§ **EXERCISE INSTRUCTIONS**:
Leave the pictures out. Retype exactly the lines below from the one containing "The p.Pro11Ile replacement" through the one containing "The p.Asn57Arg replacement", and no others.

※ ※ ※

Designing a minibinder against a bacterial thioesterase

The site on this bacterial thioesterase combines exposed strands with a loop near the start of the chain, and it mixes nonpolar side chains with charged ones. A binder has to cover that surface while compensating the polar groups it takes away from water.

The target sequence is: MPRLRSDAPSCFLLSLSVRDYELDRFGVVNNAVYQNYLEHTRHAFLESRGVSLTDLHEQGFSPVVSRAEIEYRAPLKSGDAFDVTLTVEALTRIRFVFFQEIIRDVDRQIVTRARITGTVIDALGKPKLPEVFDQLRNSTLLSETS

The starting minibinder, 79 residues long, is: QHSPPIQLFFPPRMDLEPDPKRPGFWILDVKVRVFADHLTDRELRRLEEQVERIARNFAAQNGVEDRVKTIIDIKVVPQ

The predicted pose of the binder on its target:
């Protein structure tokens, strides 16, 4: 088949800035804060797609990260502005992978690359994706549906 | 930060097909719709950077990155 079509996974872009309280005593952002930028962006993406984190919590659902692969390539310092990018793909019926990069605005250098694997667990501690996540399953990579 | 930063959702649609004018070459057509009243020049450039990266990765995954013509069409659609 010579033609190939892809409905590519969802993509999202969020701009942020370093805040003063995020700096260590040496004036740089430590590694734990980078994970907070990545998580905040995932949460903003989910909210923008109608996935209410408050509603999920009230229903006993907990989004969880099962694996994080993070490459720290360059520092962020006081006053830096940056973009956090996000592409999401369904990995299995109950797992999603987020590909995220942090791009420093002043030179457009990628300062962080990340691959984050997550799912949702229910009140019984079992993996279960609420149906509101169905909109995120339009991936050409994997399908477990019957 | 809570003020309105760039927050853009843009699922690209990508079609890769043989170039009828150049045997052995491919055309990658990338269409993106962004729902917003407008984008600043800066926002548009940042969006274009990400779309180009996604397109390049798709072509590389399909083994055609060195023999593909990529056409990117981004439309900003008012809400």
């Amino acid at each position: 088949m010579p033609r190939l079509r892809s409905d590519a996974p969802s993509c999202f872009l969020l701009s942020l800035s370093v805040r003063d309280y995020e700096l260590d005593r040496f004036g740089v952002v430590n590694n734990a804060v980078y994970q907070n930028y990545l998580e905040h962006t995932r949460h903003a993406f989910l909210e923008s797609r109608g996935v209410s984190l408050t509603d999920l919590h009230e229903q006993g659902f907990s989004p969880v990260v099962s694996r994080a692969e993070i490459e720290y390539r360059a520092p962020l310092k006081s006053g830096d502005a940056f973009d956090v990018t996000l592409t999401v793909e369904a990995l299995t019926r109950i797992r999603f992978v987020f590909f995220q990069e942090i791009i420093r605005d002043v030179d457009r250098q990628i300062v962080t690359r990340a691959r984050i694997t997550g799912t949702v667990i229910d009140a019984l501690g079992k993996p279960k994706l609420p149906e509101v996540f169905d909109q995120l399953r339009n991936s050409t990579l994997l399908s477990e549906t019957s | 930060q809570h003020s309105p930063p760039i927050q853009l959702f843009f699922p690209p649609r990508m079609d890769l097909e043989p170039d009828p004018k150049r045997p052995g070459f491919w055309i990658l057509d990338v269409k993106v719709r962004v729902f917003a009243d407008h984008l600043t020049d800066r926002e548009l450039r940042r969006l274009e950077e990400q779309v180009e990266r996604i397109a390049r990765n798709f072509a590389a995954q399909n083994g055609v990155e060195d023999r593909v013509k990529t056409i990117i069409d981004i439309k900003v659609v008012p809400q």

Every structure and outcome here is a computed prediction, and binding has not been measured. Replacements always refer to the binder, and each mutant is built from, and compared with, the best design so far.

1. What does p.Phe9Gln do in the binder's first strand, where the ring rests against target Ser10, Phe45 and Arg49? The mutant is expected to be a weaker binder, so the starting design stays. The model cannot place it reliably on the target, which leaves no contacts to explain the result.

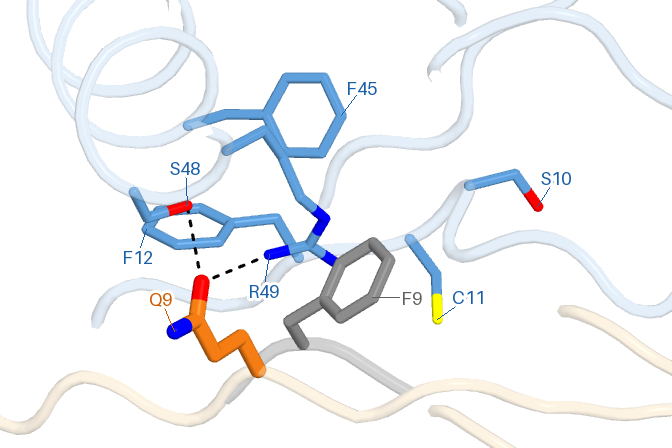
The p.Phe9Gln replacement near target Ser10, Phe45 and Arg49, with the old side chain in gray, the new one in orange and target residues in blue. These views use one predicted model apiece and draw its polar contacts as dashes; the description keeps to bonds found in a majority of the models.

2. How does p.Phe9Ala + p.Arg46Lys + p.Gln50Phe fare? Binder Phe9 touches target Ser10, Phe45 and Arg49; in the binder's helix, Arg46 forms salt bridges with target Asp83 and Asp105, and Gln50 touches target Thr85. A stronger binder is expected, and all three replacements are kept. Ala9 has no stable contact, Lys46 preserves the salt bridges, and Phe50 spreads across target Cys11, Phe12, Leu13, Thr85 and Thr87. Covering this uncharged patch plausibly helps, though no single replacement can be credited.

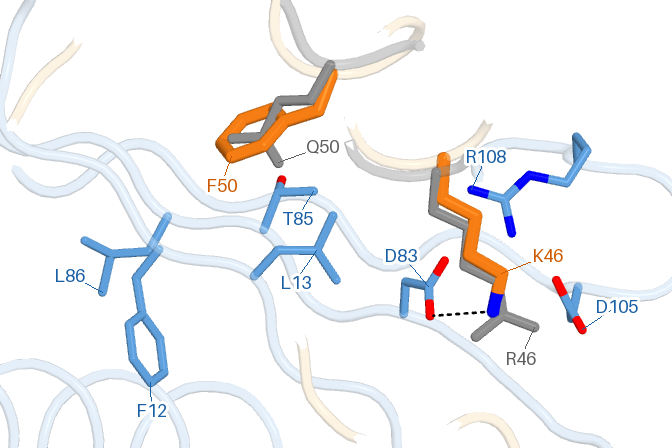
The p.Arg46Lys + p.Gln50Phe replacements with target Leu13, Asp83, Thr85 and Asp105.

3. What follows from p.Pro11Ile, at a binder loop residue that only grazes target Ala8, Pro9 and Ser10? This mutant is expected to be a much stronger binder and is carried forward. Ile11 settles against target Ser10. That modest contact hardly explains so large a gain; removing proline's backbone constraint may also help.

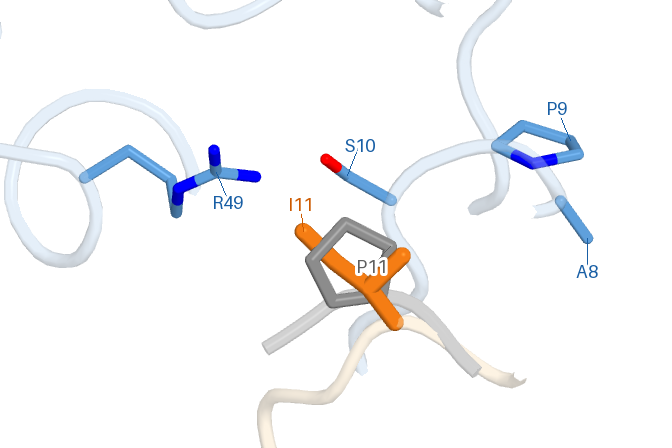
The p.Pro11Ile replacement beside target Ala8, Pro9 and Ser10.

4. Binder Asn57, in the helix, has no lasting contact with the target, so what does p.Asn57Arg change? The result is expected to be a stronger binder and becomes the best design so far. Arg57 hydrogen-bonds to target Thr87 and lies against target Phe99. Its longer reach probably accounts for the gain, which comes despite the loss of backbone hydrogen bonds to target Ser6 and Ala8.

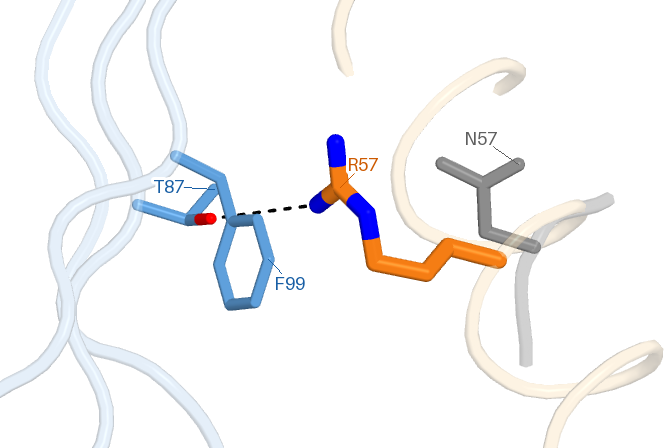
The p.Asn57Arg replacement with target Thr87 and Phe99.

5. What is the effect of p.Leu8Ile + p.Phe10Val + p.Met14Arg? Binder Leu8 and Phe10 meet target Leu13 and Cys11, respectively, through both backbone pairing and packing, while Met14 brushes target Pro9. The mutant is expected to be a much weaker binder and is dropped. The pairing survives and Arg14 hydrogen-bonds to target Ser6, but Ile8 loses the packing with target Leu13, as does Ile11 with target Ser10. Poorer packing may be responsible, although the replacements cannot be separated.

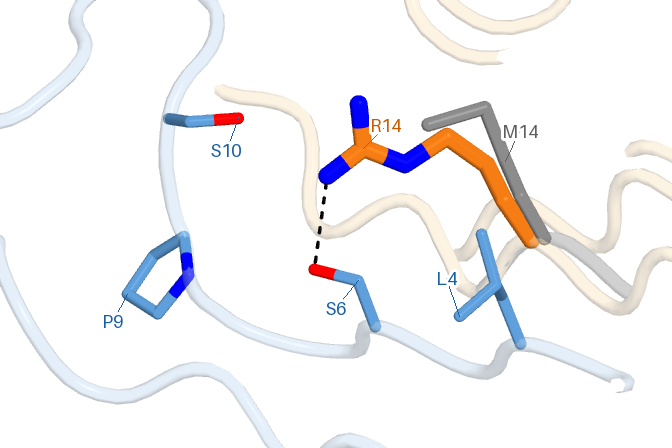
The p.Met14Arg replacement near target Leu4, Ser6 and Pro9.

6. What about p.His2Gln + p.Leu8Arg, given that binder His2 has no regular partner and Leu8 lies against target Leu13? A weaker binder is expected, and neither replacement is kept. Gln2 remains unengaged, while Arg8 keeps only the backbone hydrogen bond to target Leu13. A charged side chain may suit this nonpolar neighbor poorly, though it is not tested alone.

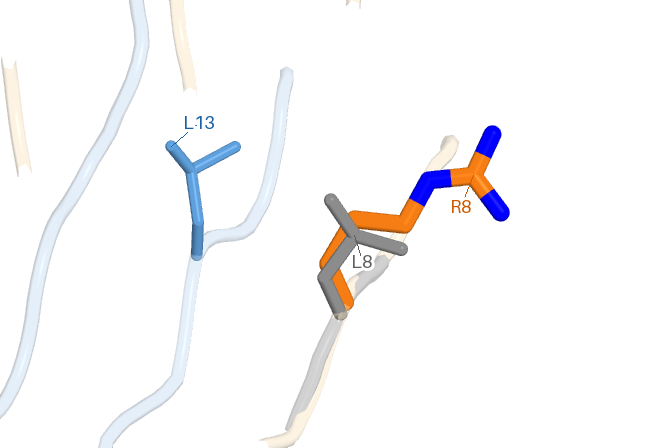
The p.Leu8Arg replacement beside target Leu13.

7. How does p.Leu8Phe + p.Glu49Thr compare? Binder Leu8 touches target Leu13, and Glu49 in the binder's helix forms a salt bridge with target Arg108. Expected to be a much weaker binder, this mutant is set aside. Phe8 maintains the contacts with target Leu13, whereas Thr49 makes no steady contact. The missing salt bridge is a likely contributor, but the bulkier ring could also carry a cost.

※ ※ ※

§ **RESULT BELOW**:
The p.Pro11Ile replacement beside target Ala8, Pro9 and Ser10.

4. Binder Asn57, in the helix, has no lasting contact with the target, so what does p.Asn57Arg change? The result is expected to be a stronger binder and becomes the best design so far. Arg57 hydrogen-bonds to target Thr87 and lies against target Phe99. Its longer reach probably accounts for the gain, which comes despite the loss of backbone hydrogen bonds to target Ser6 and Ala8.

The p.Asn57Arg replacement with target Thr87 and Phe99.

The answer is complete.